Similar dangers loom with the constant assertions of ‘harm’ and being ‘unsafe’ and of living in a ‘rape culture’. All connote a state of emergency, and in states of emergency, one takes emergency measures. Fortunately, thus far, the courts have resisted moving to an emergency footing when being confronted with these sorts of cases, but on college campuses we are seeing the sorts of nightmarish scenarios that we might find ourselves in, in the civil and criminal justice system, if we don’t stop this nonsense soon. Administrative tribunals in which those accused of (but not criminally charged with) harassment, discrimination, “micro-aggressions,” and even sexual assault are denied access to counsel; are not informed of the charges beforehand; have no right to confront their accuser; and even find that the fundamental burdens of proof have been reversed.
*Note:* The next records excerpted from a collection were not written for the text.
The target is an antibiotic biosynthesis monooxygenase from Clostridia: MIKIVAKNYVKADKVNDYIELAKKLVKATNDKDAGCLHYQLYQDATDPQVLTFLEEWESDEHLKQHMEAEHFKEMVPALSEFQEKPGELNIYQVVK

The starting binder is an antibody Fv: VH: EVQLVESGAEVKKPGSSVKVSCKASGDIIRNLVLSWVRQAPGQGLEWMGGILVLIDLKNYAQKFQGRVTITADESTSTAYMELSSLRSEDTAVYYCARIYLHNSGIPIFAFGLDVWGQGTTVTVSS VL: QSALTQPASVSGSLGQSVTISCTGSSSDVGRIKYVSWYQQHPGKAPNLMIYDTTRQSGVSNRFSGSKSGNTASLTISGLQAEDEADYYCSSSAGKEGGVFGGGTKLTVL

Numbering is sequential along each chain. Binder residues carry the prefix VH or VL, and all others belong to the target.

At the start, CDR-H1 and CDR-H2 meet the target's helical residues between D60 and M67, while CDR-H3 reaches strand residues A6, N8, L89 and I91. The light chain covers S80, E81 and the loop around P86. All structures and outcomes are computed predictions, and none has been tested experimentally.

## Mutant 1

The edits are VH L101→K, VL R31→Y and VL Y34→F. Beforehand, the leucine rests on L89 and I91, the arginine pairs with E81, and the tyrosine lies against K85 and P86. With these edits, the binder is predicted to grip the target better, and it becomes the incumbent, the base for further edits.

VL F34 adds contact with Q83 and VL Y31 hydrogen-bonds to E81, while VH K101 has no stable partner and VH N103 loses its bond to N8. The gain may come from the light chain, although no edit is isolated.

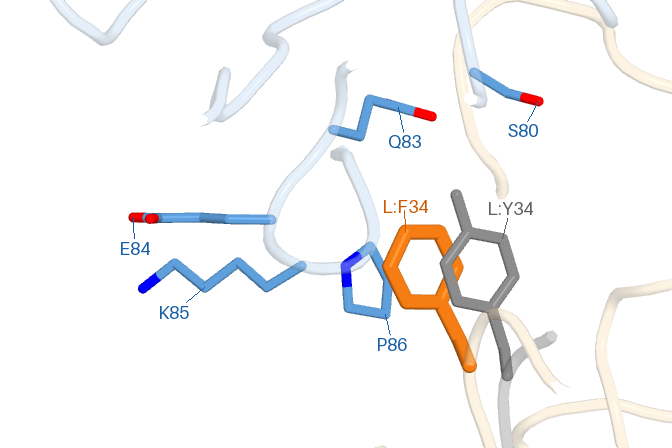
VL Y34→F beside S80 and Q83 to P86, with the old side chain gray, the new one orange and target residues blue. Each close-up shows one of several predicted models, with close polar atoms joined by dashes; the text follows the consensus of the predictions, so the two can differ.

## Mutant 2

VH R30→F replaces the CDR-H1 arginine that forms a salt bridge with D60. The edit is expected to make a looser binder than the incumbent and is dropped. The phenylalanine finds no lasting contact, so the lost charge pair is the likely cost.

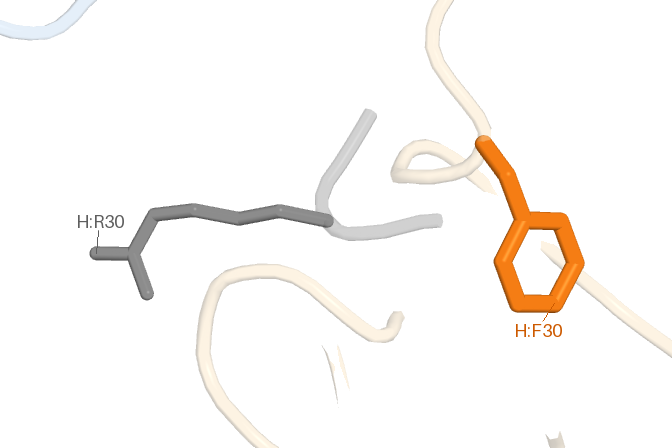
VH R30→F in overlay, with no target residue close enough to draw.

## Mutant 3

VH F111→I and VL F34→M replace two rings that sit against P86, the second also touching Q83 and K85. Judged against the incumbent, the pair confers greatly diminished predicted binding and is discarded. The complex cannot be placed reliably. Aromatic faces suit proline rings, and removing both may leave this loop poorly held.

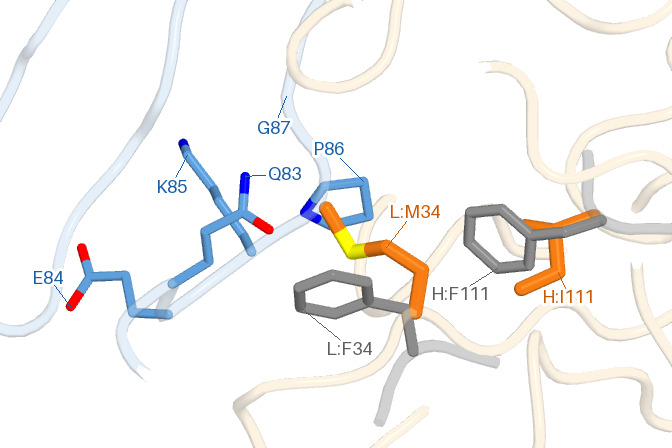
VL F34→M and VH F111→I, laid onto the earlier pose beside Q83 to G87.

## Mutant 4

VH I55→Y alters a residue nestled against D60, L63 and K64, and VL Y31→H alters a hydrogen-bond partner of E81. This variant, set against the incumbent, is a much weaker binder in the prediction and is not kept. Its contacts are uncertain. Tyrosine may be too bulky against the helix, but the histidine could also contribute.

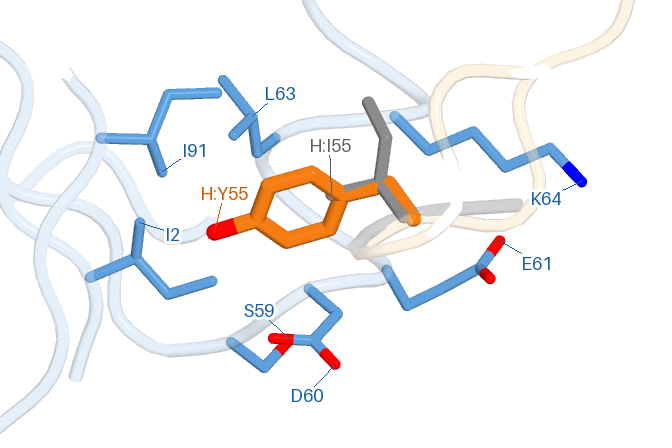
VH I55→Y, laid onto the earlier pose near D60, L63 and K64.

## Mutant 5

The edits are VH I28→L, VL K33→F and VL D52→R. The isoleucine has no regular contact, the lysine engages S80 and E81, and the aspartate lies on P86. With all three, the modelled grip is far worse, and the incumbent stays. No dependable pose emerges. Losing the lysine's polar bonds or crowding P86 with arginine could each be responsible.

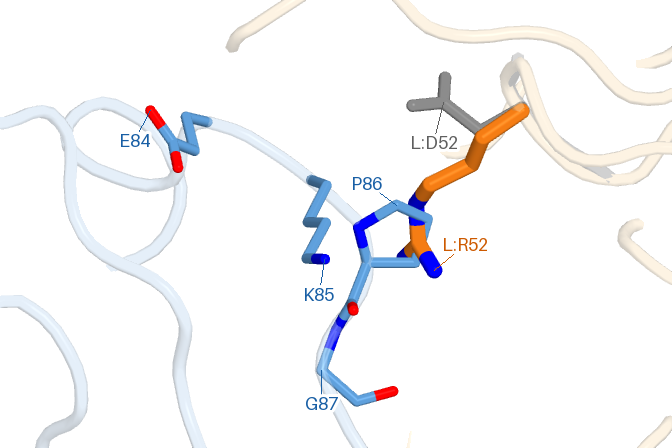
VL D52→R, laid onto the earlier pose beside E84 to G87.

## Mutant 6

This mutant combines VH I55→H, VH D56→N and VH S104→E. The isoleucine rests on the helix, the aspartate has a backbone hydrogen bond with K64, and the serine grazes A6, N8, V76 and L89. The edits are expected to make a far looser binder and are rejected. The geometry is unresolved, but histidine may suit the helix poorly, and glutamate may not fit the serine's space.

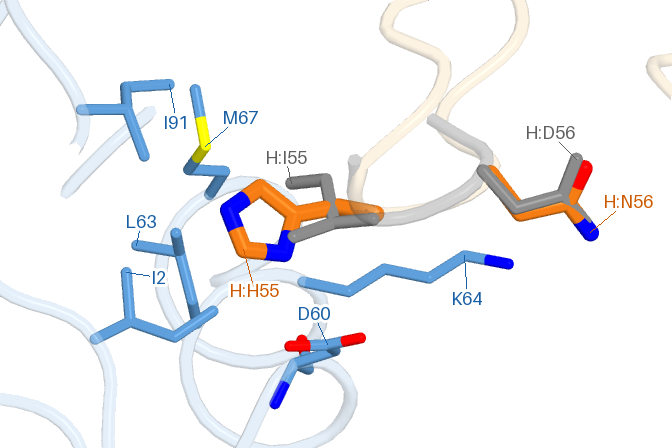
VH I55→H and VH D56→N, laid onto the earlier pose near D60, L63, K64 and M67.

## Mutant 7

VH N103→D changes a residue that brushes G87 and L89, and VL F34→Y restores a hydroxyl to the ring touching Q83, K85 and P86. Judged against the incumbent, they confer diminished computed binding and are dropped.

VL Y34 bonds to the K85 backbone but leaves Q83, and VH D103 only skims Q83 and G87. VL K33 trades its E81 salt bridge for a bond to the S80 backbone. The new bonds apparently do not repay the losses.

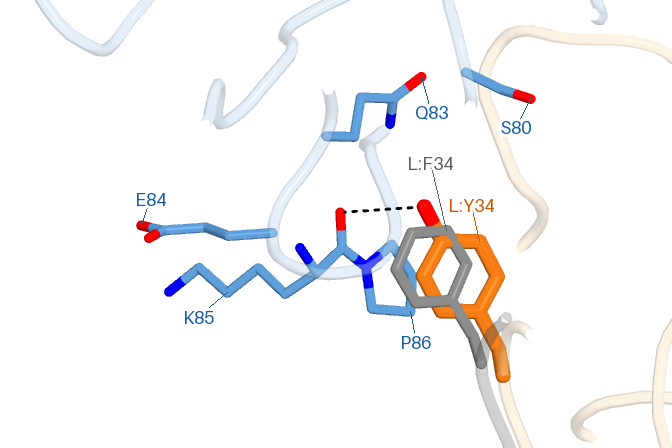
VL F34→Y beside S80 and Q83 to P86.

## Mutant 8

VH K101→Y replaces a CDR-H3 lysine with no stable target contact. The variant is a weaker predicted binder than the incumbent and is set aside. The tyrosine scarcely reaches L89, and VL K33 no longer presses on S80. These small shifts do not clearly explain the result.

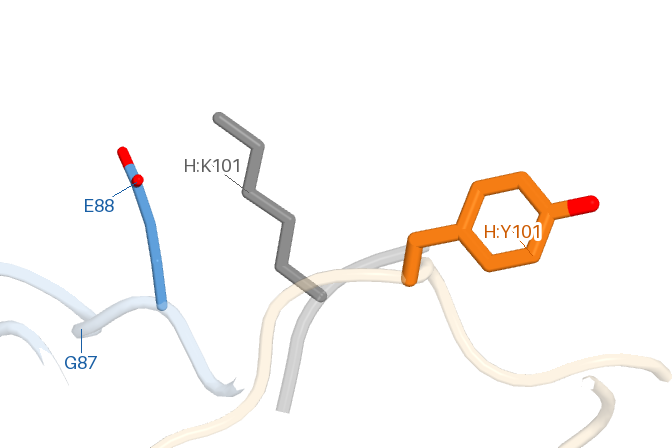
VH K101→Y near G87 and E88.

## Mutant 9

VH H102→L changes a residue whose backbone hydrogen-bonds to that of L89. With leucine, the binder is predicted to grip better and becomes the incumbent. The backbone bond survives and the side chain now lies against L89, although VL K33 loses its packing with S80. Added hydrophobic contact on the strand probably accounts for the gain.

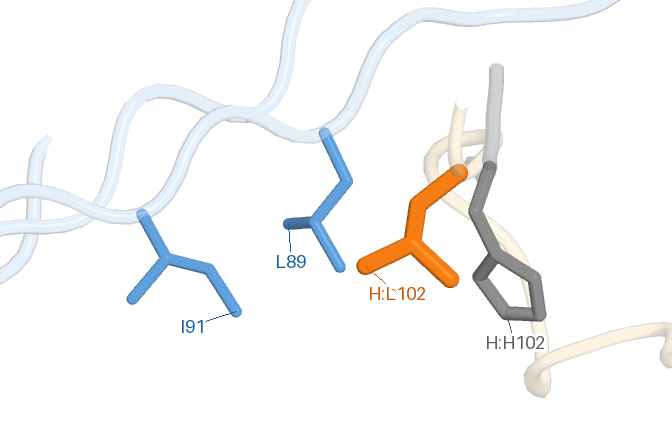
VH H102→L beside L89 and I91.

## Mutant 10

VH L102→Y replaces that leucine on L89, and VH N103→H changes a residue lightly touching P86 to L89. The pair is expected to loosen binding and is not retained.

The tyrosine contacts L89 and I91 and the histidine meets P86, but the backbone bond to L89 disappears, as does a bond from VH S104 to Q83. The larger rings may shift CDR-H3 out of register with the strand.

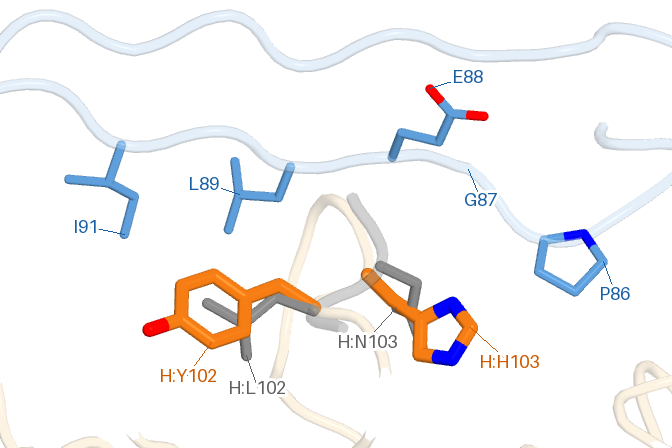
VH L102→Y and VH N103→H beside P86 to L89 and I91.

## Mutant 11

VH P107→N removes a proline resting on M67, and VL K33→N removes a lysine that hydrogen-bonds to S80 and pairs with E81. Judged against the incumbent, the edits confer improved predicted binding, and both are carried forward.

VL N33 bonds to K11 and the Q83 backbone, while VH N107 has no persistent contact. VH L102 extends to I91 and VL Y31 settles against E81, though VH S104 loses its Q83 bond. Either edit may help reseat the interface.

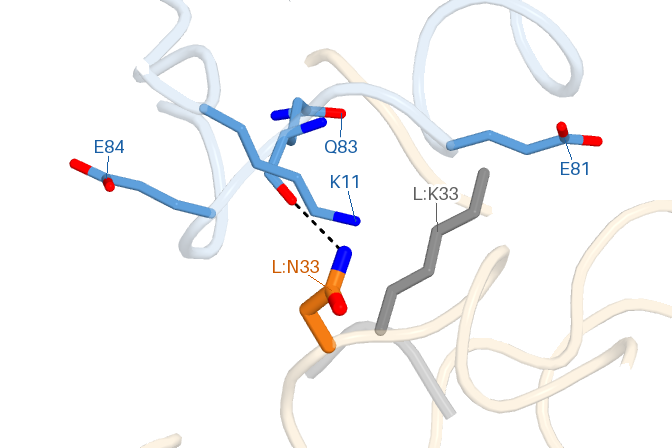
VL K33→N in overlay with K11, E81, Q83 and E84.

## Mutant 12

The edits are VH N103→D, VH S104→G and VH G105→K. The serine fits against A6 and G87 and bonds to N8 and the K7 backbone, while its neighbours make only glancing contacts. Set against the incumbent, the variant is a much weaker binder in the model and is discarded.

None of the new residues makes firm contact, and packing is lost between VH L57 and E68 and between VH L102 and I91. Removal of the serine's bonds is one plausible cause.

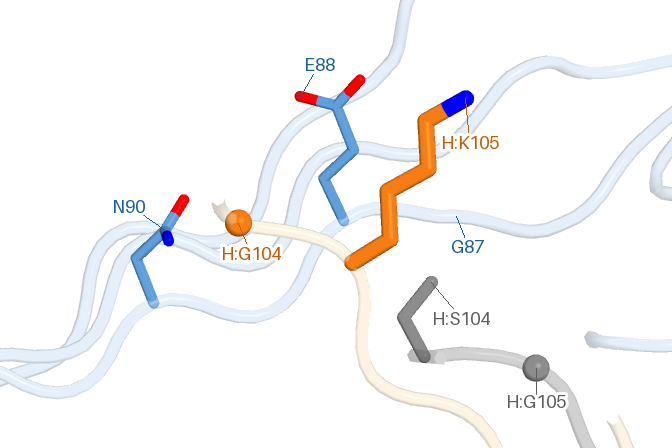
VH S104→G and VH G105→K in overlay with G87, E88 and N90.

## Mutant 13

I also told my colleague that given that these uses of ‘unsafe’, ‘harm’, ‘rape culture’ and the like are grounded not in any objective, publicly verifiable facts, but in the subjective feelings and perceptions of the complainants, I don’t see how it will be possible ever to reject or even resist claims that someone or some people have been harmed or harassed or are unsafe. Many humanities and liberal arts professors are outspokenly and aggressively left-wing in class. What’s going to happen when right-wing, evangelical students, taking a lesson from their left-wing peers, start to claim that they are “unsafe” in their anthropology or sociology class or that their teacher has created a “hostile environment” or “harassed” them? Or that they live in a “Christian hating culture”? One won’t be able to deny their complaint by way of an appeal to facts, because it has already been established that such claims are true regardless of the facts. If we have to accept claims that some students are “unsafe” and in a “rape culture,” even though crime and other relevant statistics say the opposite, then we will have to accept claims that other students are “unsafe” and in a “Christian hating culture,” even though all the evidence would indicate that white Christians are doing just fine in America today. (The execrable Bill O’Reilly, lately of Fox News, worked up excitable right wingers for years claiming there is a “War on Christmas.”) Will we start to see “Safe Space” stickers with little crosses or elephants in them, indicating the offices of those professors who have undergone “training” as to how to affirm and validate the identities of right-wing evangelical students? I don’t see how we could expect not to and the result will be a balkanized campus in which the climate is even more hostile and divisive than it is now.
My advice? In the words of that great philosophical sage, Bob Newhart, “Stop it! Just stop it!”